#### DATA FOR PROCESSING
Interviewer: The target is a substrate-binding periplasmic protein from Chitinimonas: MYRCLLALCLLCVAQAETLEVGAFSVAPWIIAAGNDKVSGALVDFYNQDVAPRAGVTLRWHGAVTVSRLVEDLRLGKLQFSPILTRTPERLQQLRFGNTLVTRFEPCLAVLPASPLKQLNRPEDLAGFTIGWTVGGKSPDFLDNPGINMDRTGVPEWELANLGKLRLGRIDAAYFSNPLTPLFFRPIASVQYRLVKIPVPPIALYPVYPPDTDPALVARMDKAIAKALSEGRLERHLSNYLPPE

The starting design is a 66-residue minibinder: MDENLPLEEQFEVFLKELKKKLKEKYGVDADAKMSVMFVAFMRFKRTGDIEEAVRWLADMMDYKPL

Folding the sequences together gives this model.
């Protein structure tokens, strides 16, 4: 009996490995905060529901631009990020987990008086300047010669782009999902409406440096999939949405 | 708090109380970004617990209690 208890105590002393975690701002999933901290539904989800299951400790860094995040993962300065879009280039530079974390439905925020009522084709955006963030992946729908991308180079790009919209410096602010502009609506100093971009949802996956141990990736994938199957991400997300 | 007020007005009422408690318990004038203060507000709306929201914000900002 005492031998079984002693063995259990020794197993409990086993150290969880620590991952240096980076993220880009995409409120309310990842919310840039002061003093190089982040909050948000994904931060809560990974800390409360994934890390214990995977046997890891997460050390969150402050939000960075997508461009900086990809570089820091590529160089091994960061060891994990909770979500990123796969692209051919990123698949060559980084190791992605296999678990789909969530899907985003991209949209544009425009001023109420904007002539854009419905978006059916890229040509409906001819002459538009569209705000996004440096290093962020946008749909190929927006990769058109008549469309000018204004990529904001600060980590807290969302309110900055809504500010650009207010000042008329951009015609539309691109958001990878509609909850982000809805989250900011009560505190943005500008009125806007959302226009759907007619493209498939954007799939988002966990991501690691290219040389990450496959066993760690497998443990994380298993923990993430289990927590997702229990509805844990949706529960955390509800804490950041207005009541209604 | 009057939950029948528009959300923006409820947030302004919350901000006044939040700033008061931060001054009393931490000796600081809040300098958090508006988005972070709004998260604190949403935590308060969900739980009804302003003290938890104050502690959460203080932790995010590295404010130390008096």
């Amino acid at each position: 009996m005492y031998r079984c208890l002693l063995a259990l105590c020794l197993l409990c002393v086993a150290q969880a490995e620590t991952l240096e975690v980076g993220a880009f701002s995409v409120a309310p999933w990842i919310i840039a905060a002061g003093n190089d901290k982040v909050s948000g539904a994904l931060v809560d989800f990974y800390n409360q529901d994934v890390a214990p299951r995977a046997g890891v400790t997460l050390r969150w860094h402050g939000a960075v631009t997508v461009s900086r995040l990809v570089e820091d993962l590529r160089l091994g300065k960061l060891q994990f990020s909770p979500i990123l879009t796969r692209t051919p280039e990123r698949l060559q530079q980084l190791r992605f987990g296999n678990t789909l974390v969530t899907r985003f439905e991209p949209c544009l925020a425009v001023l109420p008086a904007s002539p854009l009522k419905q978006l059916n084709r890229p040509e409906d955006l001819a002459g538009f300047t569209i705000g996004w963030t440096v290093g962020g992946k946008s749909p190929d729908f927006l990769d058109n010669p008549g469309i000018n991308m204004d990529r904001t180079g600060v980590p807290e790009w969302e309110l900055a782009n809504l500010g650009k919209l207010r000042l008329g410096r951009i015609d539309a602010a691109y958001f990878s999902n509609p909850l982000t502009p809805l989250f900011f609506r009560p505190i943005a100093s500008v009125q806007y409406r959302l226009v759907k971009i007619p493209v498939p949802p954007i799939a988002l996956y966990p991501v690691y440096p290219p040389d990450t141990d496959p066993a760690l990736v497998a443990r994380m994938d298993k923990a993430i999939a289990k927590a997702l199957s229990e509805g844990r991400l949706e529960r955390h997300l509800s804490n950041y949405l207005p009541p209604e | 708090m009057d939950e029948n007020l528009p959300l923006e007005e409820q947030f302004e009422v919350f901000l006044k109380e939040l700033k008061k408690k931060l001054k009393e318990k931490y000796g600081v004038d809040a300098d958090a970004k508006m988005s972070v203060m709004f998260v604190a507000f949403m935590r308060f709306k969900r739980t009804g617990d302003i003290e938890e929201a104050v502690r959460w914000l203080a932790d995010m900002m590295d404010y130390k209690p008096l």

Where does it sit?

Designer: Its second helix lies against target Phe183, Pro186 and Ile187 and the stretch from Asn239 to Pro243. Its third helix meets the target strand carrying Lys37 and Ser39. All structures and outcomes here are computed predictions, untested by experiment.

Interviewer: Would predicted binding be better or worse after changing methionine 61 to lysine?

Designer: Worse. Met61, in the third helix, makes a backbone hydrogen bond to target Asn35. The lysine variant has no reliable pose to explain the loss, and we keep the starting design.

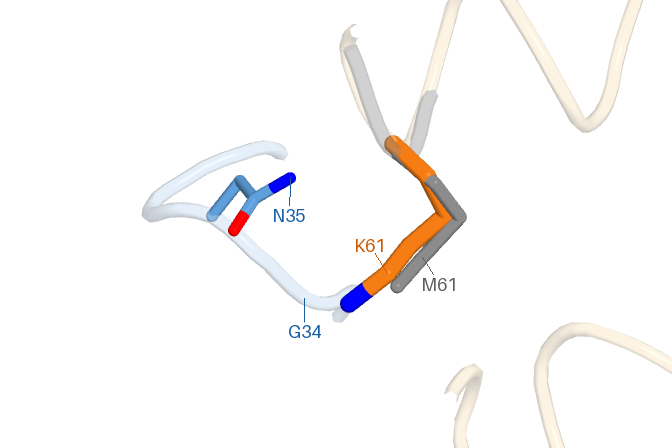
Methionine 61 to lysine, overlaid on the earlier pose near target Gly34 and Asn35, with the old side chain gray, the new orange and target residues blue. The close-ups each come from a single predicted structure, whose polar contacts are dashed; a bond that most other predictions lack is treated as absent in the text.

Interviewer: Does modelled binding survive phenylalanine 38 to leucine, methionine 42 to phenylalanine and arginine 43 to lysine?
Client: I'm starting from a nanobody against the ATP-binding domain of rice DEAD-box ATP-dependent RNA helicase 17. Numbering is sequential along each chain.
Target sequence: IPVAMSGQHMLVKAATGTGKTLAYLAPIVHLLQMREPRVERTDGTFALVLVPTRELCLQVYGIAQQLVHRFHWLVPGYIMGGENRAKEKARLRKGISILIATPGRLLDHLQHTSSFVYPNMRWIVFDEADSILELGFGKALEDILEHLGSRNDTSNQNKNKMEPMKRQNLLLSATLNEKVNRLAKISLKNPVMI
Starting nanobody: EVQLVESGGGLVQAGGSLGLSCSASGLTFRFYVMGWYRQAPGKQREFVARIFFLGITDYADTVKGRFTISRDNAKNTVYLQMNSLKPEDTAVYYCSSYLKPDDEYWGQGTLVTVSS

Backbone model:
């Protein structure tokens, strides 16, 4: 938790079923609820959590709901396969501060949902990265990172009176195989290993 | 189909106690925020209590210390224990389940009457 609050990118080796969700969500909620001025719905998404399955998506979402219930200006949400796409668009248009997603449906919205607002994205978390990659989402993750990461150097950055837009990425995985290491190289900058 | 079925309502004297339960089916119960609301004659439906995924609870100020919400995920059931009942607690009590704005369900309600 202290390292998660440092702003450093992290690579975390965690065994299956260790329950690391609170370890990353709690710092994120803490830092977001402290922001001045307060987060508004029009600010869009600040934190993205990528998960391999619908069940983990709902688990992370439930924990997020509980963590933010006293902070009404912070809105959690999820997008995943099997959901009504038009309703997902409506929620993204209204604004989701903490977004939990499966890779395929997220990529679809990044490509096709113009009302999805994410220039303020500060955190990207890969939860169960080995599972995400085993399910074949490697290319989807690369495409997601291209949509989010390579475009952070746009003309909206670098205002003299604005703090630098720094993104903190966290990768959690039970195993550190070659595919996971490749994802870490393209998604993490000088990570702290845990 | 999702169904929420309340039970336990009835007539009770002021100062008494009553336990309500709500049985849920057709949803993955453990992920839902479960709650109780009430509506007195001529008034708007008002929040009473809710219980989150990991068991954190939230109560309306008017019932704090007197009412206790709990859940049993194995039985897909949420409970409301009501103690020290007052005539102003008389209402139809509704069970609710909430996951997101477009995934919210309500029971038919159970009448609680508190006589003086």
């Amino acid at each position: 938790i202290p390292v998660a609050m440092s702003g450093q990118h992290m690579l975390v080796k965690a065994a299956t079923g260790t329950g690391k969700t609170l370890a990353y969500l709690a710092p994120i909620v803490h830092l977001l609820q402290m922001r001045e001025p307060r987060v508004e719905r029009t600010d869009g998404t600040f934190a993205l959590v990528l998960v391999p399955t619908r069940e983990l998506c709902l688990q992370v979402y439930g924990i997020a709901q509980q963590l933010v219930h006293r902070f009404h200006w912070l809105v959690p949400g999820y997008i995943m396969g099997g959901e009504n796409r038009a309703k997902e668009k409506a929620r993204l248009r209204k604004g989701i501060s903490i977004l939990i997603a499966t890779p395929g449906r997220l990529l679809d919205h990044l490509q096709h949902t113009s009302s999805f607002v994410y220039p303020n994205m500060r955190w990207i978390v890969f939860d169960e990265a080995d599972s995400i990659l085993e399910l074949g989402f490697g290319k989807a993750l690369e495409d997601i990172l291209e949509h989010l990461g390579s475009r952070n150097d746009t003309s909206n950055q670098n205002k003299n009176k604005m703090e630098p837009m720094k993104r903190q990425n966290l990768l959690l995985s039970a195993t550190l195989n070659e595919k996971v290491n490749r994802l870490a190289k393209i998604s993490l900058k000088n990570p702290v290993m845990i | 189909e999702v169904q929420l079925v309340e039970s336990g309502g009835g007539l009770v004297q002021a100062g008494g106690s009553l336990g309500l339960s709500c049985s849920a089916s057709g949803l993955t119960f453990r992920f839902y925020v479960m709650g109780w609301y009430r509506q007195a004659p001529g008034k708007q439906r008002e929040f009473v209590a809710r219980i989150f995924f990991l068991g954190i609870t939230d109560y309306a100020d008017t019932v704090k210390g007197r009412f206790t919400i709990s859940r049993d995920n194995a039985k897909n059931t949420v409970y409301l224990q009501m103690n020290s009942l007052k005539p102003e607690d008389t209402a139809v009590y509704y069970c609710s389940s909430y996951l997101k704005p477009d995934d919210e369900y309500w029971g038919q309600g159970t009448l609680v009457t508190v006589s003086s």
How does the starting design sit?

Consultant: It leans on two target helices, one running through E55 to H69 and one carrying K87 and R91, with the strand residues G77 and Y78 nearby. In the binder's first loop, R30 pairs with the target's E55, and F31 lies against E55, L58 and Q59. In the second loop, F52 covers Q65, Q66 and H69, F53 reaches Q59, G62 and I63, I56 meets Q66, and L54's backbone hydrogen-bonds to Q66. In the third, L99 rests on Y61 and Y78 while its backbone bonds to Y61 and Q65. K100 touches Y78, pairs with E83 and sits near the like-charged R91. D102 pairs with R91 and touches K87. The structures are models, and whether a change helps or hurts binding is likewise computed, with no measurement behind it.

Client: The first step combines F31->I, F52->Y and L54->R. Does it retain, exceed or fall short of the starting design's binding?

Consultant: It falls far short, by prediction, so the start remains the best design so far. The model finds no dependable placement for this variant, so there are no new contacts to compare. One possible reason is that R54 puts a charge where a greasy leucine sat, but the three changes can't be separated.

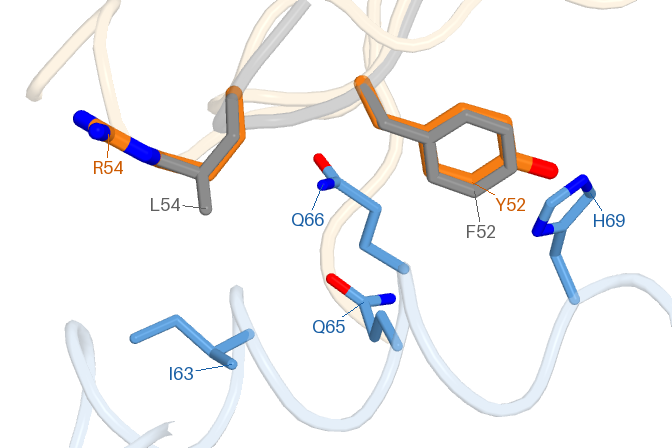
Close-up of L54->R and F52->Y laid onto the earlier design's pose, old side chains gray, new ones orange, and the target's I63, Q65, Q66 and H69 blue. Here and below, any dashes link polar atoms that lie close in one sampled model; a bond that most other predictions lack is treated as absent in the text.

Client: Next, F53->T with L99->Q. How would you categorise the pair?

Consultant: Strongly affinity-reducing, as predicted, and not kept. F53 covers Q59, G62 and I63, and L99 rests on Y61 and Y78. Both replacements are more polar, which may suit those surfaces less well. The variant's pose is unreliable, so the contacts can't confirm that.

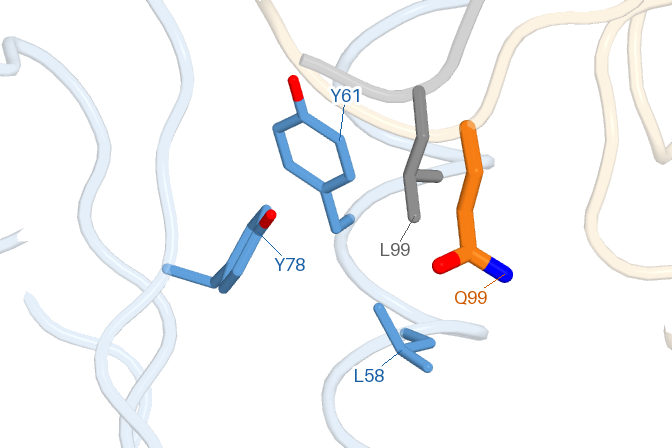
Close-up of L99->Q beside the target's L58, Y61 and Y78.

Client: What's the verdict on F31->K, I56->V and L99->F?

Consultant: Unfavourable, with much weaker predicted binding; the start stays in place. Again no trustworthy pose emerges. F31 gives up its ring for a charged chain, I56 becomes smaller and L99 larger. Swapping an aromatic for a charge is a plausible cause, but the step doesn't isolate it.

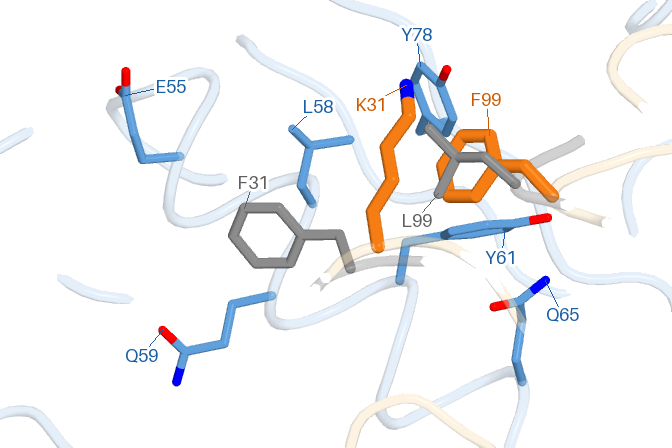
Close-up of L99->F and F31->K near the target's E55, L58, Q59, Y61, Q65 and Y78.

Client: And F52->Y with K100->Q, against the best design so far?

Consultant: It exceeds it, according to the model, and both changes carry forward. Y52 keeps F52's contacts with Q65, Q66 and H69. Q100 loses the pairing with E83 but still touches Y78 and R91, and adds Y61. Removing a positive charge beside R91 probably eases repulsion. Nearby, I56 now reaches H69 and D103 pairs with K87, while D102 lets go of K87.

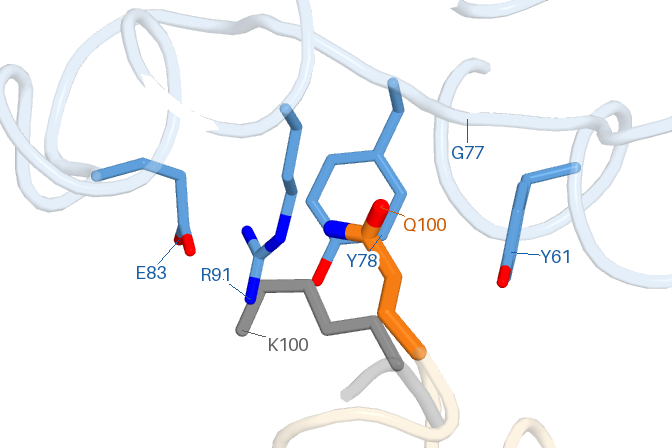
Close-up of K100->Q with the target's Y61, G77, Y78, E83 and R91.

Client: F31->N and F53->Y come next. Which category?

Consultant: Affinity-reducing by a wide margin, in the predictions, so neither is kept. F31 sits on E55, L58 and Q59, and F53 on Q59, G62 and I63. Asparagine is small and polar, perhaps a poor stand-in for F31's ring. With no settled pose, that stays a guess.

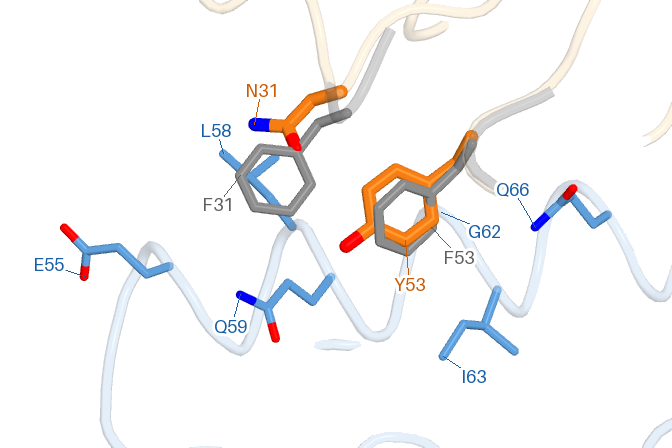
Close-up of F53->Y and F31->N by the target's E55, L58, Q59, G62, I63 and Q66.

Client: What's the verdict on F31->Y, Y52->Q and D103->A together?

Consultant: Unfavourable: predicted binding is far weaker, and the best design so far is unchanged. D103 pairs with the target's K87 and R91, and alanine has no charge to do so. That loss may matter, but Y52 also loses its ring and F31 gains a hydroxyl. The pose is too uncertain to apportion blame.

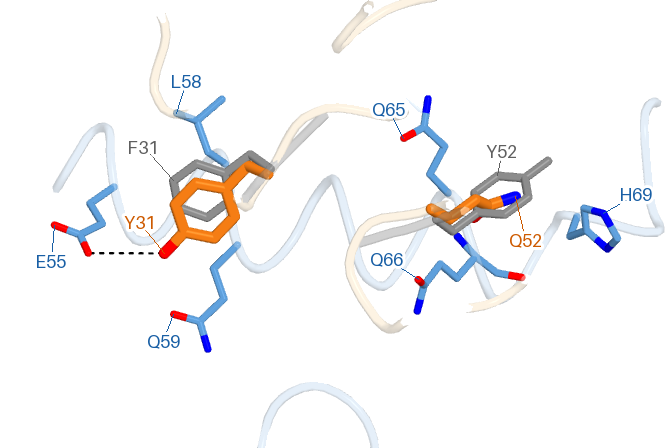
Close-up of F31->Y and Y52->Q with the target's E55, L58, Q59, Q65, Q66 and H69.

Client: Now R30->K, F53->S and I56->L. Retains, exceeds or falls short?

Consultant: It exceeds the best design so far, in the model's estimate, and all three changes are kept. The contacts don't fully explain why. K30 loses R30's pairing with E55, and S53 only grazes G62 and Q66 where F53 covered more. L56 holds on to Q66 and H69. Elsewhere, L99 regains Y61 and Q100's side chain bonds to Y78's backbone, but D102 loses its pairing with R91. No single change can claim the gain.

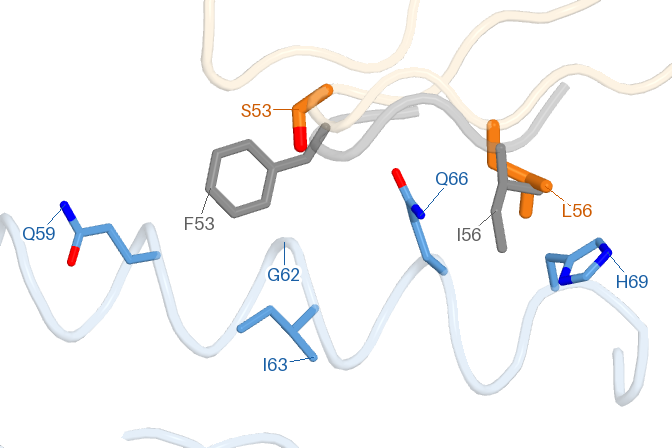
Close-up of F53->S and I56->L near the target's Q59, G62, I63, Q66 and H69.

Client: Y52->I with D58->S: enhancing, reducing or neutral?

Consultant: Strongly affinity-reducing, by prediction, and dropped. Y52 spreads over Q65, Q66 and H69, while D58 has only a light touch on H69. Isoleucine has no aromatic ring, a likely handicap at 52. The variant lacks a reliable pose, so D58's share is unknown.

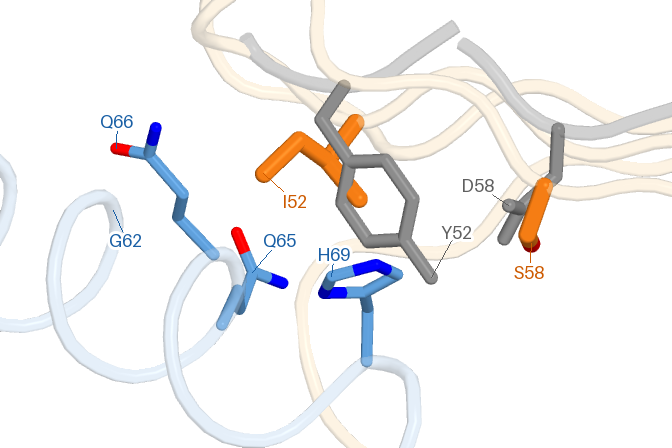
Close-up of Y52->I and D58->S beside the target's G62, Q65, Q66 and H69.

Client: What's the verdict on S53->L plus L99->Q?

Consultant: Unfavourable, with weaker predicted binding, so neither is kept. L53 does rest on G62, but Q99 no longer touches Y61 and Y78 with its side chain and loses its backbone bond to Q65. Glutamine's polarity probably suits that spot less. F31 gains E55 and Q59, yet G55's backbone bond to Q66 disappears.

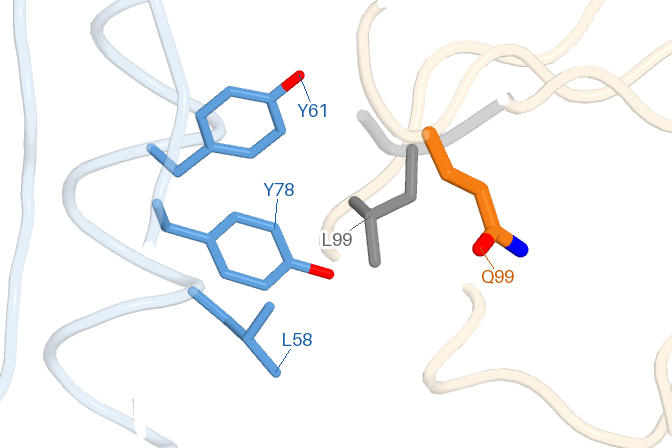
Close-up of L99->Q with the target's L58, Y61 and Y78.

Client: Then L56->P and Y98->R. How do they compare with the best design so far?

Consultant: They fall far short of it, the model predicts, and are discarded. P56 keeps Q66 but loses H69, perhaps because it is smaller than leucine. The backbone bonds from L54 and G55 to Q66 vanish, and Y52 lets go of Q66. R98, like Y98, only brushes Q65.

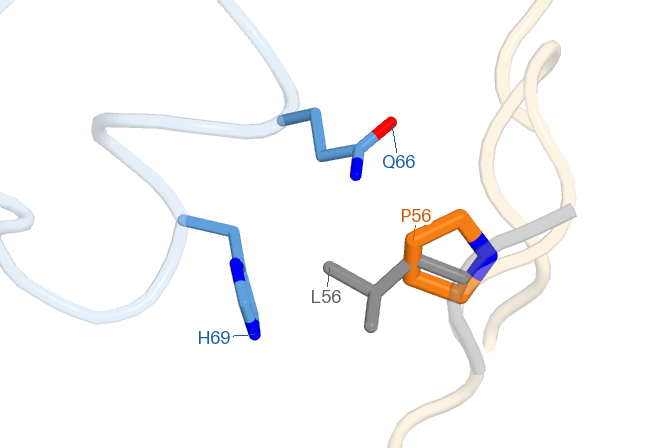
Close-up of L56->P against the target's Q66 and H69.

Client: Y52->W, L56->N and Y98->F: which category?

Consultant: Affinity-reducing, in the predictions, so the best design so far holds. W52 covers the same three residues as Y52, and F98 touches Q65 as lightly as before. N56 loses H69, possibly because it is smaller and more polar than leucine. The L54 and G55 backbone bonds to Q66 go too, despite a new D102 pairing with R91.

#### WHAT TO PRODUCE
Set down the lines of the records exactly, from the first one through the line containing "Folding the sequences", and add nothing else.

#### SOLUTION TO THIS EXERCISE
Interviewer: The target is a substrate-binding periplasmic protein from Chitinimonas: MYRCLLALCLLCVAQAETLEVGAFSVAPWIIAAGNDKVSGALVDFYNQDVAPRAGVTLRWHGAVTVSRLVEDLRLGKLQFSPILTRTPERLQQLRFGNTLVTRFEPCLAVLPASPLKQLNRPEDLAGFTIGWTVGGKSPDFLDNPGINMDRTGVPEWELANLGKLRLGRIDAAYFSNPLTPLFFRPIASVQYRLVKIPVPPIALYPVYPPDTDPALVARMDKAIAKALSEGRLERHLSNYLPPE

The starting design is a 66-residue minibinder: MDENLPLEEQFEVFLKELKKKLKEKYGVDADAKMSVMFVAFMRFKRTGDIEEAVRWLADMMDYKPL

Folding the sequences together gives this model.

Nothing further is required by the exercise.